Можно много и долго рассказывать о подвигах и приключениях молодого разведчика и его верного пса Фрегата, о наградах, полученных Парамоном за выполненные задания, о славе умного, бесстрашного и удачливого воина, но это уже совсем другая история. Скажем только, что Парамон сдержал клятву, данную на могиле отца, и, выполняя очередное задание на чужой территории, сумел одновременно спасти дорогих его сердцу мать и сестру, а за подвиг, совершённый во время этого рейда, был представлен к офицерскому званию, получил его и одновременно дворянский титул.
* * *
Обо всём этом Загряжский узнает позже. А теперь он просто доверился рекомендации друга. Когда за подпоручиком закрылась дверь, Загряжский тут же о нём забыл. Его сегодня ждала важная встреча, он даже не подозревал, насколько важная.
Глава 6
По дороге в полк Ивану Александровичу не давала покоя мысль о прекрасной Ульрике. Их связывал только один разговор, но он каким-то непостижимым образом чувствовал, что связал на всю жизнь. Да, она замужем, у неё ребенок, но это совсем не останавливало полковника. Можно, конечно, сказать о том, что подобный расклад никогда не останавливал полковника в отношении понравившейся женщины, но на сей раз, в его чувстве было что-то другое. Он часто думал об Ульрике, думал и ловил себя на мысли о том, что думает о ней не так, как обо всех других многочисленных своих пассиях. Эта женщина была для него не объектом плотского вожделения, а неким божеством, тайной, ЖЕНЩИНОЙ. Однажды, грешным делом, полковник представил, какие бы красивые у них могли быть дети.
В полку, на счастье, всё было спокойно, поэтому Загряжский довольно быстро освободился и отправился в центр города, в сторону парка.

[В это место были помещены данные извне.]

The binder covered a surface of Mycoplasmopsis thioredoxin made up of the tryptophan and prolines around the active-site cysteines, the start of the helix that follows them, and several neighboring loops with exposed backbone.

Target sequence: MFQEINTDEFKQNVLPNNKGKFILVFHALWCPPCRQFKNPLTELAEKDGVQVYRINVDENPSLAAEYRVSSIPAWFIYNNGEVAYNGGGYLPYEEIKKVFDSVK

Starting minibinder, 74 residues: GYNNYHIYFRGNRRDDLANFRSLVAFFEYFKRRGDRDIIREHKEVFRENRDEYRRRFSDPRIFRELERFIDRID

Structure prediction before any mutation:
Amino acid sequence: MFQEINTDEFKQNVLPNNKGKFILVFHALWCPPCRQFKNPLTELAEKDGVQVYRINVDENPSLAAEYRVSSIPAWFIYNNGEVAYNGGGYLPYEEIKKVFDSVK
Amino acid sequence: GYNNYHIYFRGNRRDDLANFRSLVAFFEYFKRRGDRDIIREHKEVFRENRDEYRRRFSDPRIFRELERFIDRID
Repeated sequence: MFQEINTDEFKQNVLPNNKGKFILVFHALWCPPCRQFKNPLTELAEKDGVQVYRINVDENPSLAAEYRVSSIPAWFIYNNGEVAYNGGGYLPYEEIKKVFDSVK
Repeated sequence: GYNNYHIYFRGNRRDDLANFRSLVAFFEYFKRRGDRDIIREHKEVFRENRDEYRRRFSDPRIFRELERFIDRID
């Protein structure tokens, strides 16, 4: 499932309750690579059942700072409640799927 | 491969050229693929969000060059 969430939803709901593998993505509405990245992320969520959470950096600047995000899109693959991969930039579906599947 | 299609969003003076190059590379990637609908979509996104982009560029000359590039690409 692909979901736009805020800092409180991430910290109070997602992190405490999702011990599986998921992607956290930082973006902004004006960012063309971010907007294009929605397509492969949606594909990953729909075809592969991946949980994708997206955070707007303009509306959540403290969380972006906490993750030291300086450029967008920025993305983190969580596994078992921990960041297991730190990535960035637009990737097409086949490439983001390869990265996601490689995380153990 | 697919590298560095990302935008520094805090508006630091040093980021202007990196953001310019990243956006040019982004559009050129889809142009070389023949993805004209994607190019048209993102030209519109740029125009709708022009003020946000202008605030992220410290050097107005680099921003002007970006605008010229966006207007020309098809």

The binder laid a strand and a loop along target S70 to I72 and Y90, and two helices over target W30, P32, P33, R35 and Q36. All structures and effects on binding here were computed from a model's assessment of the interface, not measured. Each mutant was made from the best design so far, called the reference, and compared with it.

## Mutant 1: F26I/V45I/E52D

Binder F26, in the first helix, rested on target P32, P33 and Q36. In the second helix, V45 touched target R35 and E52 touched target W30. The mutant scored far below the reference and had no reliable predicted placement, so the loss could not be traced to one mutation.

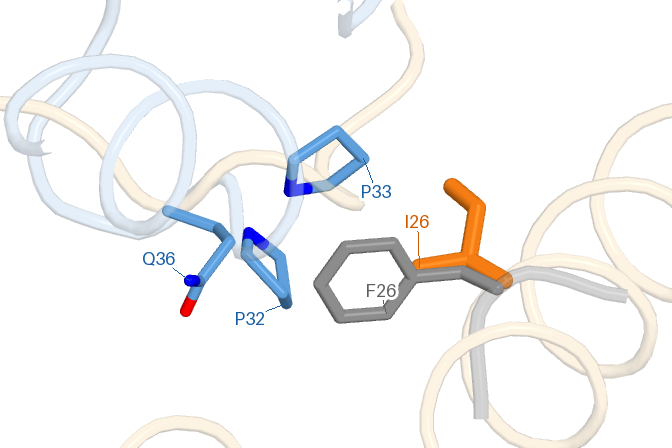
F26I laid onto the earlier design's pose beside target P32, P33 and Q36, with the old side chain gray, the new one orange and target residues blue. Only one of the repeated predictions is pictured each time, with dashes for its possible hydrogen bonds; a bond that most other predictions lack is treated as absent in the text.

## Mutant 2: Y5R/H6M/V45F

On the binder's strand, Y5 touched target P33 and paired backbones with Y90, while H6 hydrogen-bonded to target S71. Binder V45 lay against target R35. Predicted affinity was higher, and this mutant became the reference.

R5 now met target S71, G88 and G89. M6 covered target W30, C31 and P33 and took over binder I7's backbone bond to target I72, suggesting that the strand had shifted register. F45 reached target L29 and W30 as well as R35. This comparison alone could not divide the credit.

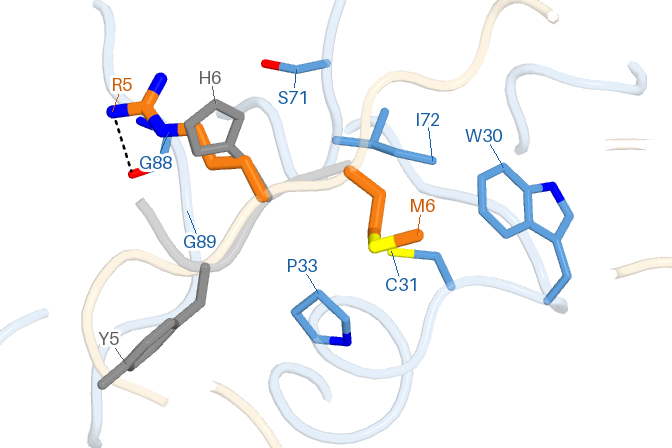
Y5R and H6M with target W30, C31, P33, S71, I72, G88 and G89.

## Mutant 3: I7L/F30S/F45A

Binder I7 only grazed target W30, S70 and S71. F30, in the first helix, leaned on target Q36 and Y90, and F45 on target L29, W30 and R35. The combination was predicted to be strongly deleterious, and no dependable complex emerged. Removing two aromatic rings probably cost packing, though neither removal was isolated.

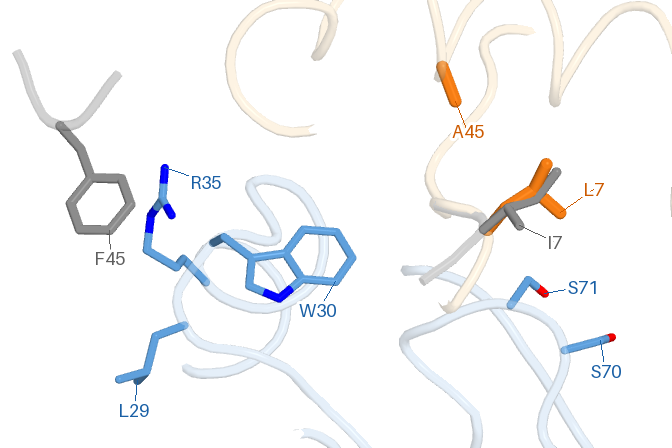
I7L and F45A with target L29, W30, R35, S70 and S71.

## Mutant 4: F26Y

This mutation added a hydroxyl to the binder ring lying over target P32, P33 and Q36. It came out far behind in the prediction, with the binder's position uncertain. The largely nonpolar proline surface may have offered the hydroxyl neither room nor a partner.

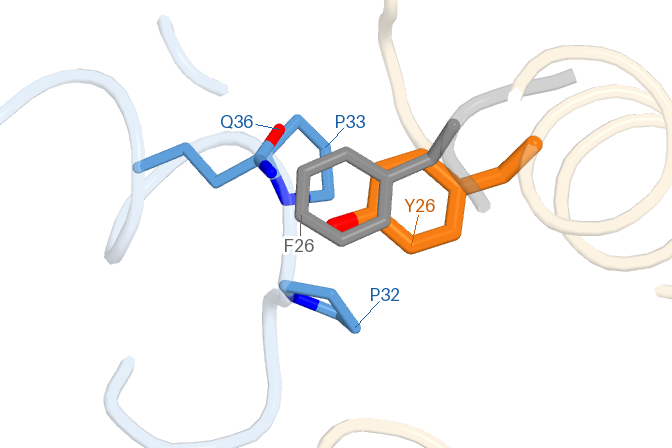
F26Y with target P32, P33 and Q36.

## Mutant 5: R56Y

Времени до встречи оставалось достаточно много, и Иван Александрович решил зайти в трактир, принять игристого, успокоить нервы.
Около полудня полковник был уже в парке. Надо было чинно прогуливаться, чтобы не возникло сомнений, что встреча с Ульрикой произошла случайно. Но Загряжский долго не мог взять себя в руки и всё время оглядывался, крутил головой, искал её глазами. Народу было немного. Рядом по дорожке прошли две пожилые дамы с маленькой мохнатой собачкой. Дамы оживлённо беседовали, а, заметив красавца-полковника, кокетливо улыбнулись, обнажив редкие зубы. Загряжский шарахнулся в сторону. Общаться со старушками совершенно не входило в его планы. Парк был не очень большой, но с достаточно густой растительностью, поэтому сразу заметить нужного человека было сложно. Роскошные кусты жимолости скрывали большую часть дорожек парка. Это обстоятельство, однако, нисколько не расстроило полковника. Он знал, что рано или поздно они встретятся, так как все дорожки парка сходились в одном месте, у фонтана в античном стиле. Центром композиции была фигура богини Венеры. Её окружали цветы, ветки оливы. Вода нежными струями спадала из огромной морской раковины. Что-то особенное было в этой фигуре, взгляд Загряжского всё время возвращался к ней, оторваться от созерцания было невозможно. Вдруг как будто от фонтана отделилась его часть. Загряжский тряхнул головой, чтобы избавиться от видения. Видением оказалась знакомая фигура, фигура Ульрики фон Поссе. Фигура скользила, парила над землёй, и было чувство, что всё вокруг остановилось, даже ветерок затаился в нерешительности где-то за соседним дубом, птицы замерли в полёте, звуки умерли. Загряжский поймал себя на мысли, что перестал дышать.